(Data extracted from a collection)
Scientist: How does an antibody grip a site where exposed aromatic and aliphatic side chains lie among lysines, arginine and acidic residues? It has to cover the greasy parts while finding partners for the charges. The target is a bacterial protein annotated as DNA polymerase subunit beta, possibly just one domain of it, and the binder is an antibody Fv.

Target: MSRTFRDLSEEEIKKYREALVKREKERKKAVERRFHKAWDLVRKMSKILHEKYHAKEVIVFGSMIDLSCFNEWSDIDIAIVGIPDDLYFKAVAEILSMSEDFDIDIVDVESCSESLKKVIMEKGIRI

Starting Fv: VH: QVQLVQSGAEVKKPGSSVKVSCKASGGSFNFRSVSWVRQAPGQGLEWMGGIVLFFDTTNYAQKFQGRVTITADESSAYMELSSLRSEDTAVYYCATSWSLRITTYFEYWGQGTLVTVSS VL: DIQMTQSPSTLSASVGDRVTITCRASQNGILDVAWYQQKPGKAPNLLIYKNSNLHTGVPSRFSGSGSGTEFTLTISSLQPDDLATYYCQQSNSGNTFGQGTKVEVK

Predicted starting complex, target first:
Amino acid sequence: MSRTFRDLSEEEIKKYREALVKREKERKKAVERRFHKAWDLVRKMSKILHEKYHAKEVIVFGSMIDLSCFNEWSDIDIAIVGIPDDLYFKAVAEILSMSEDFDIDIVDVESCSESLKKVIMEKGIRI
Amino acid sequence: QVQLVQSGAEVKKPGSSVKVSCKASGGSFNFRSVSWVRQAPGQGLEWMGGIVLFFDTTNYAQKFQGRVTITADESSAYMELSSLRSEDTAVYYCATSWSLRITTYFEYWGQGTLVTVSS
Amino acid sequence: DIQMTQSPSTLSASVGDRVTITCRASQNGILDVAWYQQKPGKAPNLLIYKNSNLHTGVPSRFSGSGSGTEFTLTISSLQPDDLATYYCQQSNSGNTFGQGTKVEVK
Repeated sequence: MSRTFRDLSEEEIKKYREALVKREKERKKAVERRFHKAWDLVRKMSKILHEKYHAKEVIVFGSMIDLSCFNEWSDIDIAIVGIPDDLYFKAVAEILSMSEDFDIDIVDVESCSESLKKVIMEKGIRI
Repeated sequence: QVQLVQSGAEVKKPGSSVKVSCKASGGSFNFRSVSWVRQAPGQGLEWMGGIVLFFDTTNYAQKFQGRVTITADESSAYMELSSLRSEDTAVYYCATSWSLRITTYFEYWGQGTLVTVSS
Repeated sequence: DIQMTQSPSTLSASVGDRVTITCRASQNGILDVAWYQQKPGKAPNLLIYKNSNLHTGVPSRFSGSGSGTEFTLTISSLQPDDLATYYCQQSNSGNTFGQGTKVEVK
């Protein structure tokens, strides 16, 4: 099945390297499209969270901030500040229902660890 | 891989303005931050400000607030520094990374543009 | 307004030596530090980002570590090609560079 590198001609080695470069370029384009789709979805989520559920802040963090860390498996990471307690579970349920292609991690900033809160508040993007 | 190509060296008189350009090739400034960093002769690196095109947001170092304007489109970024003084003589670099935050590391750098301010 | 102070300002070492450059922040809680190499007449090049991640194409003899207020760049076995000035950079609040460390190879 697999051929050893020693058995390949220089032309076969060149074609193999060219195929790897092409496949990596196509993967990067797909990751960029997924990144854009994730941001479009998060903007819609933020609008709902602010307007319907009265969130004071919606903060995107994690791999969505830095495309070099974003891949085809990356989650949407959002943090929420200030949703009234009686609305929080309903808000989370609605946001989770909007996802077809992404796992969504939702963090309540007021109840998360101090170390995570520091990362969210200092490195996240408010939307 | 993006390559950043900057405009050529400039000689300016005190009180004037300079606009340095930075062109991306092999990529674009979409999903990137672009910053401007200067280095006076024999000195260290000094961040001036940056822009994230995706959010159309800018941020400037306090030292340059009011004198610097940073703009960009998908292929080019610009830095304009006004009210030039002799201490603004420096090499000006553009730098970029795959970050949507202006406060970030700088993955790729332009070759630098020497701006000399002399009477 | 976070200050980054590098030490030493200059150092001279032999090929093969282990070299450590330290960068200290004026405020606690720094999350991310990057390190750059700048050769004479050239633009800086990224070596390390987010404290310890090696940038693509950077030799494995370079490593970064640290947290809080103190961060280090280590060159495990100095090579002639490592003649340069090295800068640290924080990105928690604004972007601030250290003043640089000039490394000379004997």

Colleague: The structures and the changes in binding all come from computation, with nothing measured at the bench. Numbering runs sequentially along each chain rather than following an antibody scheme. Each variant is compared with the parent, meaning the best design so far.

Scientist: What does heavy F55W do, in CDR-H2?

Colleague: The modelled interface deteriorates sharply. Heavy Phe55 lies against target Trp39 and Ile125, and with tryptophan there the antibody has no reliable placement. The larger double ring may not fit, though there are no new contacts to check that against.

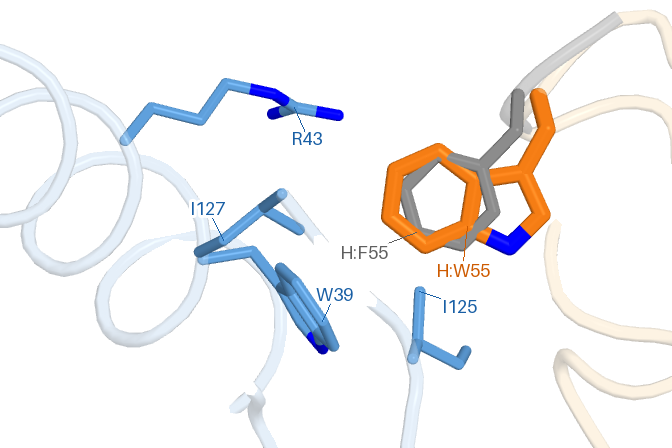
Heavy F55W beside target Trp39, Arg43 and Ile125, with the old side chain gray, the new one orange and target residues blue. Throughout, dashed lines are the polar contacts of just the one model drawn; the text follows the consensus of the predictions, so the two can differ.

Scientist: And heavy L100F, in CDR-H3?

■ What you should do ■
Every record above must be repeated exactly, with the pictures dropped.

■ Your response ■
Scientist: How does an antibody grip a site where exposed aromatic and aliphatic side chains lie among lysines, arginine and acidic residues? It has to cover the greasy parts while finding partners for the charges. The target is a bacterial protein annotated as DNA polymerase subunit beta, possibly just one domain of it, and the binder is an antibody Fv.

Target: MSRTFRDLSEEEIKKYREALVKREKERKKAVERRFHKAWDLVRKMSKILHEKYHAKEVIVFGSMIDLSCFNEWSDIDIAIVGIPDDLYFKAVAEILSMSEDFDIDIVDVESCSESLKKVIMEKGIRI

Starting Fv: VH: QVQLVQSGAEVKKPGSSVKVSCKASGGSFNFRSVSWVRQAPGQGLEWMGGIVLFFDTTNYAQKFQGRVTITADESSAYMELSSLRSEDTAVYYCATSWSLRITTYFEYWGQGTLVTVSS VL: DIQMTQSPSTLSASVGDRVTITCRASQNGILDVAWYQQKPGKAPNLLIYKNSNLHTGVPSRFSGSGSGTEFTLTISSLQPDDLATYYCQQSNSGNTFGQGTKVEVK

Predicted starting complex, target first:
Amino acid sequence: MSRTFRDLSEEEIKKYREALVKREKERKKAVERRFHKAWDLVRKMSKILHEKYHAKEVIVFGSMIDLSCFNEWSDIDIAIVGIPDDLYFKAVAEILSMSEDFDIDIVDVESCSESLKKVIMEKGIRI
Amino acid sequence: QVQLVQSGAEVKKPGSSVKVSCKASGGSFNFRSVSWVRQAPGQGLEWMGGIVLFFDTTNYAQKFQGRVTITADESSAYMELSSLRSEDTAVYYCATSWSLRITTYFEYWGQGTLVTVSS
Amino acid sequence: DIQMTQSPSTLSASVGDRVTITCRASQNGILDVAWYQQKPGKAPNLLIYKNSNLHTGVPSRFSGSGSGTEFTLTISSLQPDDLATYYCQQSNSGNTFGQGTKVEVK
Repeated sequence: MSRTFRDLSEEEIKKYREALVKREKERKKAVERRFHKAWDLVRKMSKILHEKYHAKEVIVFGSMIDLSCFNEWSDIDIAIVGIPDDLYFKAVAEILSMSEDFDIDIVDVESCSESLKKVIMEKGIRI
Repeated sequence: QVQLVQSGAEVKKPGSSVKVSCKASGGSFNFRSVSWVRQAPGQGLEWMGGIVLFFDTTNYAQKFQGRVTITADESSAYMELSSLRSEDTAVYYCATSWSLRITTYFEYWGQGTLVTVSS
Repeated sequence: DIQMTQSPSTLSASVGDRVTITCRASQNGILDVAWYQQKPGKAPNLLIYKNSNLHTGVPSRFSGSGSGTEFTLTISSLQPDDLATYYCQQSNSGNTFGQGTKVEVK
């Protein structure tokens, strides 16, 4: 099945390297499209969270901030500040229902660890 | 891989303005931050400000607030520094990374543009 | 307004030596530090980002570590090609560079 590198001609080695470069370029384009789709979805989520559920802040963090860390498996990471307690579970349920292609991690900033809160508040993007 | 190509060296008189350009090739400034960093002769690196095109947001170092304007489109970024003084003589670099935050590391750098301010 | 102070300002070492450059922040809680190499007449090049991640194409003899207020760049076995000035950079609040460390190879 697999051929050893020693058995390949220089032309076969060149074609193999060219195929790897092409496949990596196509993967990067797909990751960029997924990144854009994730941001479009998060903007819609933020609008709902602010307007319907009265969130004071919606903060995107994690791999969505830095495309070099974003891949085809990356989650949407959002943090929420200030949703009234009686609305929080309903808000989370609605946001989770909007996802077809992404796992969504939702963090309540007021109840998360101090170390995570520091990362969210200092490195996240408010939307 | 993006390559950043900057405009050529400039000689300016005190009180004037300079606009340095930075062109991306092999990529674009979409999903990137672009910053401007200067280095006076024999000195260290000094961040001036940056822009994230995706959010159309800018941020400037306090030292340059009011004198610097940073703009960009998908292929080019610009830095304009006004009210030039002799201490603004420096090499000006553009730098970029795959970050949507202006406060970030700088993955790729332009070759630098020497701006000399002399009477 | 976070200050980054590098030490030493200059150092001279032999090929093969282990070299450590330290960068200290004026405020606690720094999350991310990057390190750059700048050769004479050239633009800086990224070596390390987010404290310890090696940038693509950077030799494995370079490593970064640290947290809080103190961060280090280590060159495990100095090579002639490592003649340069090295800068640290924080990105928690604004972007601030250290003043640089000039490394000379004997």

Colleague: The structures and the changes in binding all come from computation, with nothing measured at the bench. Numbering runs sequentially along each chain rather than following an antibody scheme. Each variant is compared with the parent, meaning the best design so far.

Scientist: What does heavy F55W do, in CDR-H2?

Colleague: The modelled interface deteriorates sharply. Heavy Phe55 lies against target Trp39 and Ile125, and with tryptophan there the antibody has no reliable placement. The larger double ring may not fit, though there are no new contacts to check that against.

Heavy F55W beside target Trp39, Arg43 and Ile125, with the old side chain gray, the new one orange and target residues blue. Throughout, dashed lines are the polar contacts of just the one model drawn; the text follows the consensus of the predictions, so the two can differ.

Scientist: And heavy L100F, in CDR-H3?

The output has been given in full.